The state brought in over half-a-billion dollars less in taxes than expected through the end of fiscal 2023 and almost $2 billion less than they collected the previous year, according to the Healey Administration.
The Department of Revenue says that total tax revenue for the year came in at $39.16 billion, about $605 million below revenue benchmarks for the fiscal year.
“The tax revenue performance against benchmark was driven by a decline in capital gains after unprecedented growth in Fiscal Year 2022,” the Executive Office for Administration and Finance said in announcing the year end totals.
As a consequence of coming in under benchmark the state will cut in half a planned deposit into the stabilization fund, also known as the rainy day fund, but the shortfall “will not impact the budget balance,” according to the administration.
After the Department’s April revenue report came in about $1.6 billion below benchmarks and a full $2.2 billion under the previous year’s April revenue, some were quick to sound the alarm about the Legislature’s plan to consider tax cuts.

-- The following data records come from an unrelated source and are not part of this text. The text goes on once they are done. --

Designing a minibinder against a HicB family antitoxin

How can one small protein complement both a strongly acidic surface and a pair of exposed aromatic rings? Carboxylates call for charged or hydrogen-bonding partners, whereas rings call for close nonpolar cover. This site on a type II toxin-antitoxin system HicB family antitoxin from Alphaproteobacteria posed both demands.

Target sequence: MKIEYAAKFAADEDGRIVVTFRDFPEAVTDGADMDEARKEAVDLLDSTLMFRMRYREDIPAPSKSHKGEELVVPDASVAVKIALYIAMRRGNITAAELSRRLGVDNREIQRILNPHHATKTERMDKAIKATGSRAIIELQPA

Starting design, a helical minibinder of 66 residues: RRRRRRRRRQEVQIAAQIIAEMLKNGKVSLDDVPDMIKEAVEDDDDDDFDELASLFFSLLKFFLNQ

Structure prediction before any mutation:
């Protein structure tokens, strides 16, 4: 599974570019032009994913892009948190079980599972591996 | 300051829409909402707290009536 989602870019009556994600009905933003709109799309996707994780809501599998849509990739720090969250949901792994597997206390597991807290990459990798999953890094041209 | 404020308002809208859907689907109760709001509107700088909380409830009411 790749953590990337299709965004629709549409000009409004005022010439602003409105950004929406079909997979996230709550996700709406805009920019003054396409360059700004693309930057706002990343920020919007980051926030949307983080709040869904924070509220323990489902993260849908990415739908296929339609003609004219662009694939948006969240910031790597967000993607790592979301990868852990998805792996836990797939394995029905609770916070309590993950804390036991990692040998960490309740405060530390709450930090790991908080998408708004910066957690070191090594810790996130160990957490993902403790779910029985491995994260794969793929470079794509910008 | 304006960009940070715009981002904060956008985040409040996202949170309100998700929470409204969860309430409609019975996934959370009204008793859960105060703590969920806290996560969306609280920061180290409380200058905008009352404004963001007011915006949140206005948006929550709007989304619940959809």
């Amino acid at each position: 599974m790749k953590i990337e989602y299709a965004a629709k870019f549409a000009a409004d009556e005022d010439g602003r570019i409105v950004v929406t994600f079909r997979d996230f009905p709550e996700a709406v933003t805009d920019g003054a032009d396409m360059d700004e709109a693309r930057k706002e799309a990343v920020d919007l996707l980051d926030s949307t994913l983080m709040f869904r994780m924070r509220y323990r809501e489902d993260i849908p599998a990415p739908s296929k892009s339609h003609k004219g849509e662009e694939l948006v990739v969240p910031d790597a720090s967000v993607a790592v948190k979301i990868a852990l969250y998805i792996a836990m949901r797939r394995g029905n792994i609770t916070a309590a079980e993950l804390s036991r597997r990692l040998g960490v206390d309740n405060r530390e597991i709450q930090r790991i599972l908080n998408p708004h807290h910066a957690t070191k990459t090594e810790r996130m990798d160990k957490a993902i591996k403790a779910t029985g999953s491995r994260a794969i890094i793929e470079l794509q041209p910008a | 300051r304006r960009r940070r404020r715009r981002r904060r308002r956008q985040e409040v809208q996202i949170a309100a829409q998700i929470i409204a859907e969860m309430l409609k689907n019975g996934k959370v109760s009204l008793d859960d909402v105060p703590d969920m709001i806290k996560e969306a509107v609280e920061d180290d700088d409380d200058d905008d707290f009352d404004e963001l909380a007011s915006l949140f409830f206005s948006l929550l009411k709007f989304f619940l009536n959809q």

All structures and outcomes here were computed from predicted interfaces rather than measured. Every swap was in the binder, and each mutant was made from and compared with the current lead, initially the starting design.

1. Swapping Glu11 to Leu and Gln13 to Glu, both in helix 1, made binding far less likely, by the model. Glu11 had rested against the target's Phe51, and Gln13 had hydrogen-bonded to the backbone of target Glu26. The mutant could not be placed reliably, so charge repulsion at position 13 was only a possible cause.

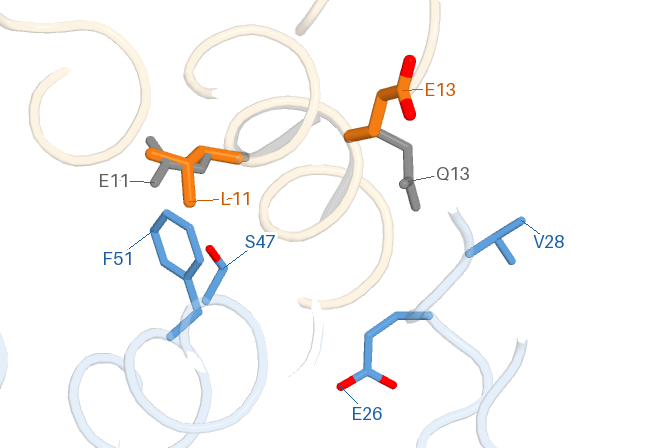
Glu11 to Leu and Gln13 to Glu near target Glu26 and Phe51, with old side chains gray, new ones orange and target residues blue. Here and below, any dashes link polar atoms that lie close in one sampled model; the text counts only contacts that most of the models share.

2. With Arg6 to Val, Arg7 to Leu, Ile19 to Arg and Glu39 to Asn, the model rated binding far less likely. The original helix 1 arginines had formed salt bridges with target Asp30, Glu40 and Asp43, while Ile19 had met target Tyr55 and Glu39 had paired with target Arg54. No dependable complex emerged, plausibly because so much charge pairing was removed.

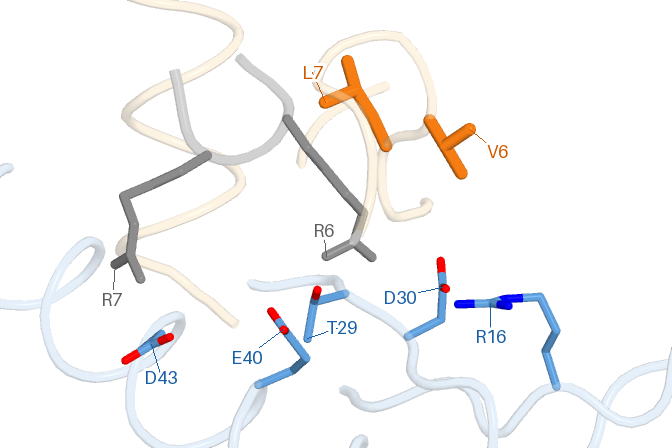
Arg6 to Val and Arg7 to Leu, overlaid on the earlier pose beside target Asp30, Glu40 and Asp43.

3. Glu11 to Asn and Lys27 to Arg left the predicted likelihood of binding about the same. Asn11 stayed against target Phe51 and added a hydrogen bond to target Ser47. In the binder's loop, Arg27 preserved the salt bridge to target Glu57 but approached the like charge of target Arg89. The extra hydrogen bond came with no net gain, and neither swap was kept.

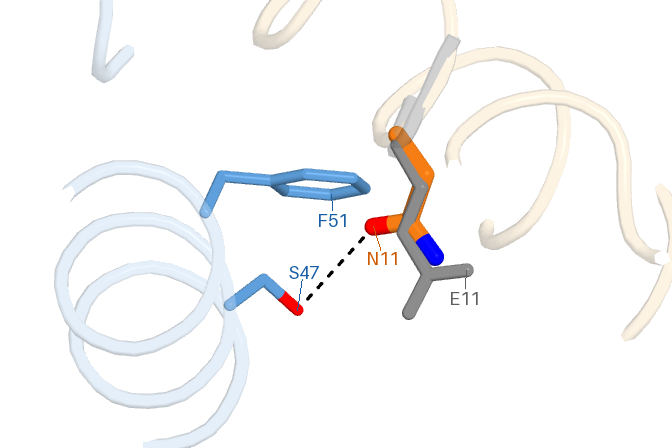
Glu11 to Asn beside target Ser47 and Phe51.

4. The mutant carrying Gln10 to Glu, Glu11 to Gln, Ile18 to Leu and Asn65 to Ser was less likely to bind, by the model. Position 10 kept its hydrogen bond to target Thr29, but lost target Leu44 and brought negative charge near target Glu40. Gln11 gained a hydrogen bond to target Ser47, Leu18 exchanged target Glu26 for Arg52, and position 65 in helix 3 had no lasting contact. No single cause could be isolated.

However, according to Secretary of Administration and Finance Matthew Gorzkowicz, the following months’ revenue covered the financial hole caused by April enough the state won’t need to drawn down on the rainy day fund, which as of June 30 was sitting at $7.2 billion.
“Despite a disappointing month for tax collections in April, tax revenue in May and June exceeded revised benchmarks and helped to shrink the gap. We are on track to close Fiscal Year 2023 in balance without using the Stabilization Fund,” Gorzkowicz said.
Revenue in May came in $169 million higher than forecast, or about 6.7% above benchmark. June collections came in $394 million higher than expected or 10.5% above benchmark.
About $593 million of fiscal 2023’s missed revenue comes from a decline in capital gains takings, according to Administration and Finance. The Stabilization Fund will still see a $750 million deposit, half what was originally planned but enough to bring it to nearly $8 billion, and the state retiree benefits trust fund and pension liability fund will both get an additional $41.7 million.
More than $100 million in surtax takings collected after the state’s constitution was changed to include a permanent 4% tax on incomes over $1 million will not be added to fiscal 2023’s balance sheets, but instead deposited in a Education and Transportation Fund created by Healey’s 2024 budget for taxes taken under the new law.
All told, even with a smaller rainy day fund deposit, the state will still need to come up with about $39 million to cover all of 2023’s spending, according to the Healey Administration.
“The Executive Office of Administration and Finance continues to finalize FY23, and anticipates filing a supplemental budget later this summer to close Fiscal Year 2023,” a spokesperson for administration and finance wrote.
The year-end numbers come just days after Healey signed the state’s month-late $56.5 billion fiscal 2024 budget.
July’s revenue report showed the state made $264 million or 11.0% more than actual collections in July 2022. Revenue benchmarks were not made for July, the first month in the state’s fiscal year.
“July revenue included increases relative to July 2022 collections in withholding, non-withheld income tax, sales and use tax, corporate and business tax, and ‘all other’ tax” Revenue Commissioner Geoffrey Snyder said along with the July report. “The increase in sales and use tax was the result of typical periodic fluctuations in collections. The increase in withholding reflects current labor market conditions as well as periodic fluctuations. The increase in ’all other’ tax is due, in part, to estate tax, a category that tends to fluctuate.”